Amélioration du Bouclier de la Démocratie Européenne : Des Propositions Adoptées par le Parlement
Mardi, la commission spéciale du Parlement européen sur le bouclier de la démocratie européenne (EUDS) a adopté ses conclusions et recommandations concernant la manipulation de l’information et l’ingérence étrangères (FIMI), les infrastructures critiques, la résilience numérique et médiatique, et la préparation civile. Ces propositions, adoptées par 20 voix pour, 9 contre et 2 abstentions, visent à renforcer le bouclier de la démocratie européenne.
Les députés ont exprimé leur soutien pour la création d’un centre européen pour la résilience démocratique. Ce centre devrait être établi par un acte juridique contraignant, comportant des paramètres opérationnels, un budget spécifique et une gouvernance impliquant tous les États membres. Il devra également intégrer les systèmes de coopération existants et être adaptable face aux menaces évolutives.

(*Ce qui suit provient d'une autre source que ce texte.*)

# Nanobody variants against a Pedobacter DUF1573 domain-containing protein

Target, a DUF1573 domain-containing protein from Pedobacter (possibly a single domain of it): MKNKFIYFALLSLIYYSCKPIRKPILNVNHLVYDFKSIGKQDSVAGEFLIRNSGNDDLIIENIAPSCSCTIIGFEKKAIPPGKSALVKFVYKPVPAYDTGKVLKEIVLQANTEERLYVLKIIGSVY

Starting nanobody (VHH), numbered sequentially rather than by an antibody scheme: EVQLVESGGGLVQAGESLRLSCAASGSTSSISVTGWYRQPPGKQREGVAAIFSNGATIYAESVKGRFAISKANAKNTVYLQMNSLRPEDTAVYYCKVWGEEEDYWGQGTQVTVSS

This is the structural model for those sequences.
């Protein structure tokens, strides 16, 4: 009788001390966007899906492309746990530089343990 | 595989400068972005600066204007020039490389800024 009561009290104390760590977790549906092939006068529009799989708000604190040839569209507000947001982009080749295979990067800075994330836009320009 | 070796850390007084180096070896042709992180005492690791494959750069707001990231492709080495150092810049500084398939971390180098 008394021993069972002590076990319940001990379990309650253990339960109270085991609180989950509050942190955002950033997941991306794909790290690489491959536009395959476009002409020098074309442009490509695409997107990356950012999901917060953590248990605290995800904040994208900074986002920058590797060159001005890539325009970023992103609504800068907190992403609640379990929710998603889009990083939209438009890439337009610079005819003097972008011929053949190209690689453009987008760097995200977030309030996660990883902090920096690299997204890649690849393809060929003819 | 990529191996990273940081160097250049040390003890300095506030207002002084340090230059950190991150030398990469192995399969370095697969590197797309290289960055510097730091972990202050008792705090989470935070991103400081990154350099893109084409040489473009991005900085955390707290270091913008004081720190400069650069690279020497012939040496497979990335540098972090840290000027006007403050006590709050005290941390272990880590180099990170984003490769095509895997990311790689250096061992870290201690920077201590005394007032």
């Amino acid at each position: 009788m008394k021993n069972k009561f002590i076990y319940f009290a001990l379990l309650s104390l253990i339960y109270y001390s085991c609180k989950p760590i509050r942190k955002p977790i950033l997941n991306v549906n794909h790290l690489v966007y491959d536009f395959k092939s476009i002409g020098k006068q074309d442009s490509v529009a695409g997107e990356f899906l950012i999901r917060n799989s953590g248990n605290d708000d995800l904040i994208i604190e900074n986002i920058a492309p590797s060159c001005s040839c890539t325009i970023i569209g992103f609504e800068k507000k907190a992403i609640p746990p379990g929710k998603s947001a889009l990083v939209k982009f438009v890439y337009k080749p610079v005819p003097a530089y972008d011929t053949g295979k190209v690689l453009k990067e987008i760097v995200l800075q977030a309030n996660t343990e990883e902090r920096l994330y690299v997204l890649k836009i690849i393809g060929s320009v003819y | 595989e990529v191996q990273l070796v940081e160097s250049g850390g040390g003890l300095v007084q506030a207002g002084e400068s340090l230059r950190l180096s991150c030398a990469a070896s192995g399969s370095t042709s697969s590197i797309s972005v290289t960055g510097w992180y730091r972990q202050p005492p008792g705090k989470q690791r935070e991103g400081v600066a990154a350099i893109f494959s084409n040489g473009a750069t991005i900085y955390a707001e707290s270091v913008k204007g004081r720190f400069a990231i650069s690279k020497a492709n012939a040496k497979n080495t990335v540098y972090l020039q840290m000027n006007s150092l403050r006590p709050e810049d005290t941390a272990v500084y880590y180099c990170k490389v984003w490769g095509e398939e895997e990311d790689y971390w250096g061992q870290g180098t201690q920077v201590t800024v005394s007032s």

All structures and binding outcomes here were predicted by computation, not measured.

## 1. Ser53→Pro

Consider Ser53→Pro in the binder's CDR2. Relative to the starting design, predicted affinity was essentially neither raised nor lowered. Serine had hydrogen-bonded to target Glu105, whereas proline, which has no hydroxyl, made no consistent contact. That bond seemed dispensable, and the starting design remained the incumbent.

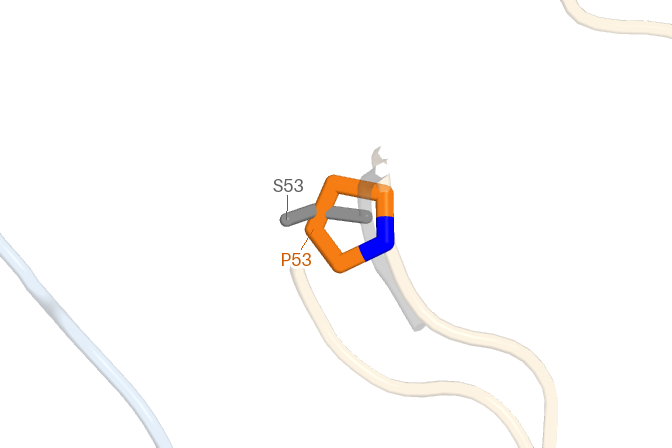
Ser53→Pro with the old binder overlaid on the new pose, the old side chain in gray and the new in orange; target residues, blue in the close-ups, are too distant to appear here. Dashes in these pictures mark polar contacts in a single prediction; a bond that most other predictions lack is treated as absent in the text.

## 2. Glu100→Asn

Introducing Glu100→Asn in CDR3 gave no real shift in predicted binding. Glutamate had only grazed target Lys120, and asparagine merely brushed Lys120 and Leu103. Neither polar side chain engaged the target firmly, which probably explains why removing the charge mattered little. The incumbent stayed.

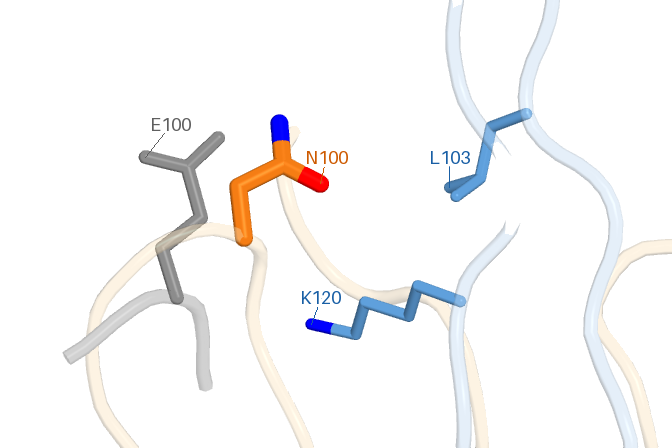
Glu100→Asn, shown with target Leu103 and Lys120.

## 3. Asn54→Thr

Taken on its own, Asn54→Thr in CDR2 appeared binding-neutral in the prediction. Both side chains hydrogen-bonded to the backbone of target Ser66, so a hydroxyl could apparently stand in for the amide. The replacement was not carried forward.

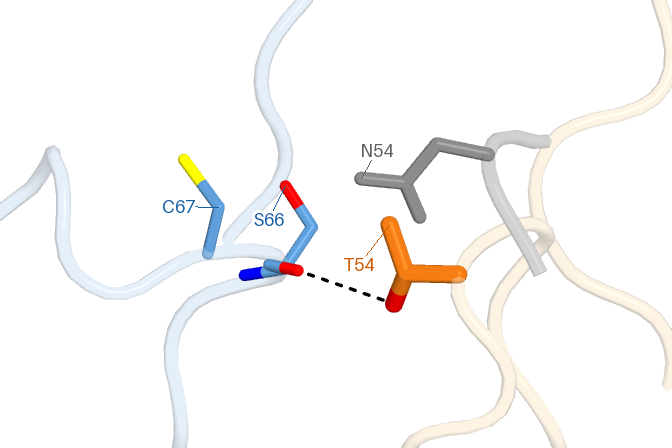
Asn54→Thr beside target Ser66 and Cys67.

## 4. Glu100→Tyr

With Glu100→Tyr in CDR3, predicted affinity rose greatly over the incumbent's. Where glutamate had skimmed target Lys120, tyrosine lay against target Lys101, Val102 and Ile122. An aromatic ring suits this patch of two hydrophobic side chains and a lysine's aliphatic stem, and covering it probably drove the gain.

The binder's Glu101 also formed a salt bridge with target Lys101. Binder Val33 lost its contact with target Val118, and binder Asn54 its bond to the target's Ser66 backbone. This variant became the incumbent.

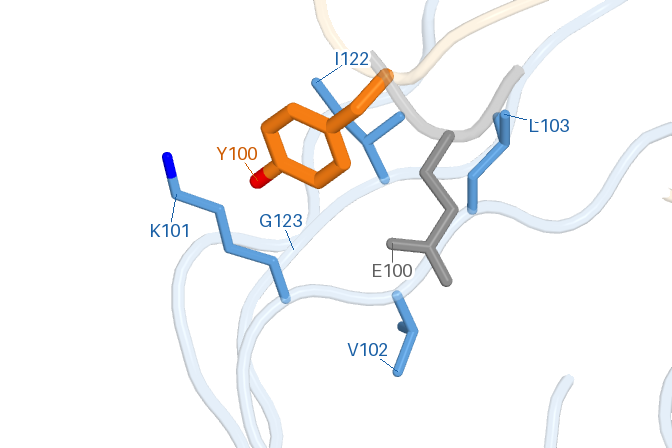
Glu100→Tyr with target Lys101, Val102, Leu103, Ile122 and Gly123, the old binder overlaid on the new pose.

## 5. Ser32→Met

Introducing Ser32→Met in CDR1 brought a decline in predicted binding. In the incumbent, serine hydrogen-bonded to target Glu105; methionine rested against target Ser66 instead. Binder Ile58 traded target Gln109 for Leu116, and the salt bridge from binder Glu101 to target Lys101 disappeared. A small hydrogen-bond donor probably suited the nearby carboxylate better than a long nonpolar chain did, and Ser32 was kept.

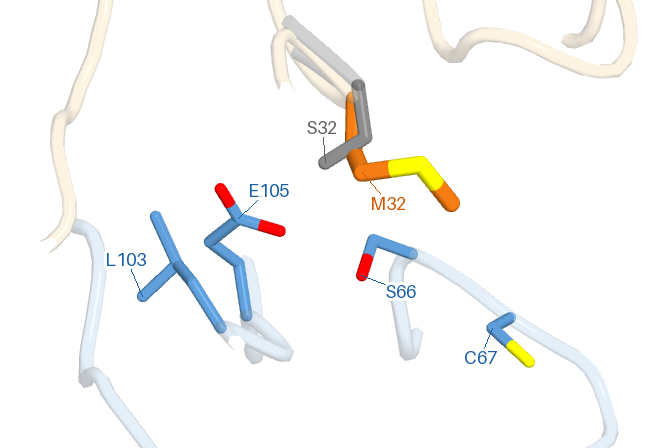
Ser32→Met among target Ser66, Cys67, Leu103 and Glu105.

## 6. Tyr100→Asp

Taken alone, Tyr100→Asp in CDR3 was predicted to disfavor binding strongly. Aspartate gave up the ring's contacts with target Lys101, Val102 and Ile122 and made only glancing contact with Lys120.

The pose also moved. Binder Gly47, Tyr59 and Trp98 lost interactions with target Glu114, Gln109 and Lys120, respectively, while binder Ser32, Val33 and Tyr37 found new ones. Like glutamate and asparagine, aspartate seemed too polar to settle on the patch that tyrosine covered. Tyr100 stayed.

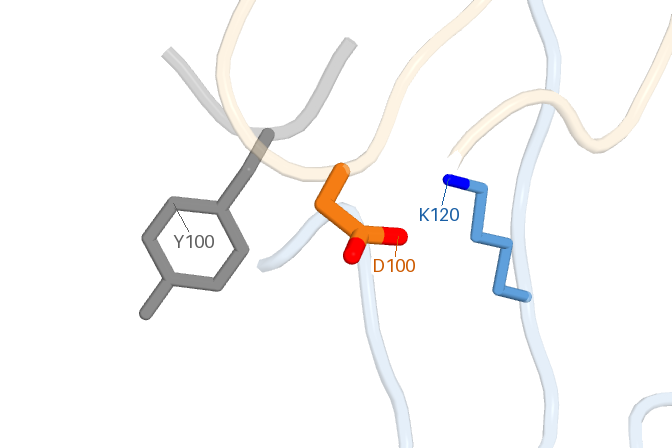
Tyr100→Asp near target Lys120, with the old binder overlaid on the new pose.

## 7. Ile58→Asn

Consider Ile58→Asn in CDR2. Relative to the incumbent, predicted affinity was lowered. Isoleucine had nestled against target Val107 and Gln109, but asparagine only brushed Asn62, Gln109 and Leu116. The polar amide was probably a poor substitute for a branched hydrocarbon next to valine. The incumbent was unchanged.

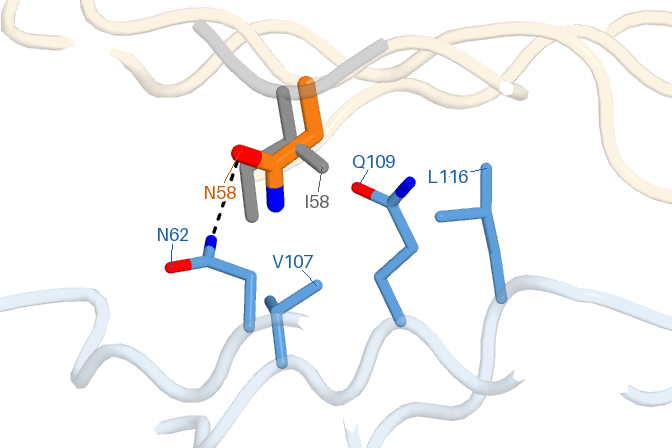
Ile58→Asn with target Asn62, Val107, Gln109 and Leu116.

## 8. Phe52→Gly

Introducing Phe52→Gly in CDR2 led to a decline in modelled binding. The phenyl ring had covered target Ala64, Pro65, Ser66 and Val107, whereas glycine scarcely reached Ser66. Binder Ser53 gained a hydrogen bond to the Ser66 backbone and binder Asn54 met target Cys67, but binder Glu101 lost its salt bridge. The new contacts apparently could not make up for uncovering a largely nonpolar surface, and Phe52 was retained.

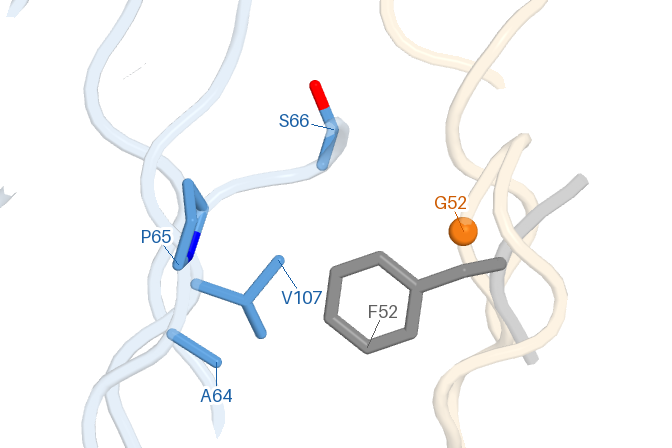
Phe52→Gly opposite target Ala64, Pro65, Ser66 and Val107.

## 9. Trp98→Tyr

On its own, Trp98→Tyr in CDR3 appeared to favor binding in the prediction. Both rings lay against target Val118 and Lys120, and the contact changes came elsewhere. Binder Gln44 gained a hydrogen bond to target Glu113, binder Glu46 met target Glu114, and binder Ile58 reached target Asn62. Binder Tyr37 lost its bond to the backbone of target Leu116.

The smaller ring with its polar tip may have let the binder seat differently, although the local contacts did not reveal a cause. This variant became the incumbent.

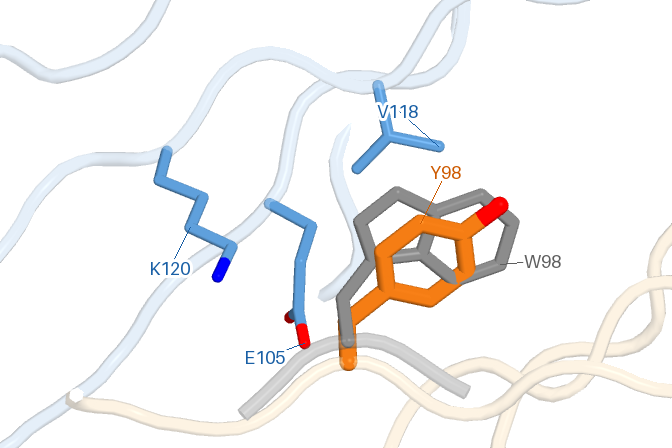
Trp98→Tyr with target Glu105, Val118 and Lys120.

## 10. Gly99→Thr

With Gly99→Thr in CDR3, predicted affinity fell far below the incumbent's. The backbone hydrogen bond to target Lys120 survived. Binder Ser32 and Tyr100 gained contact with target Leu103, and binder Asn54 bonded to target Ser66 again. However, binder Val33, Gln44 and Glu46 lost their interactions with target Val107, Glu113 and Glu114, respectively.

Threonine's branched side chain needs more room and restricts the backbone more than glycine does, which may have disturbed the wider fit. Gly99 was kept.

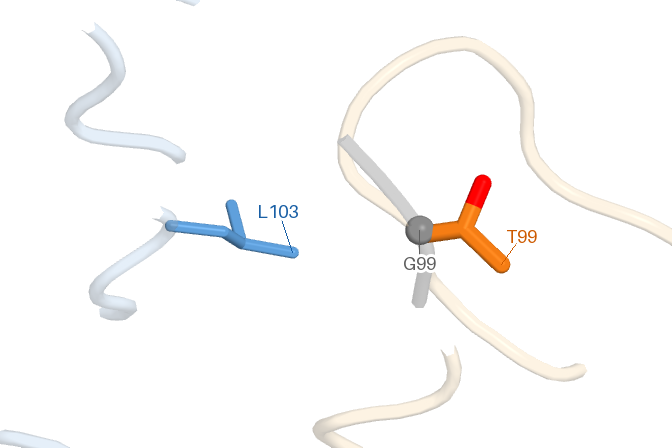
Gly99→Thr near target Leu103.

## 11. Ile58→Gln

Le rapport souligne que la Russie demeure la principale menace pour l’intégrité démocratique de l’Europe, citant des attaques hybrides fréquentes, notamment des cyberattaques et du sabotage, également en provenance du Bélarus, de Chine, d’Iran et de Corée du Nord. Il préconise un renforcement des capacités des agences européennes pour contrer ces activités, ainsi que des sanctions élargies contre les facilitateurs de la désinformation.
Les députés recommandent également l’instauration d’une « Journée européenne de la préparation » le 24 février, pour commémorer l’invasion de l’Ukraine par la Russie, ainsi qu’une application d’alerte de crise à l’échelle de l’UE.
Concernant la souveraineté de l’UE, le rapport appelle à réduire la dépendance aux technologies étrangères dans des secteurs critiques, en favorisant des partenariats plus fiables. Il insiste aussi sur l’importance d’appliquer les règles numériques actuelles aux plateformes, plutôt que de créer de nouvelles législations.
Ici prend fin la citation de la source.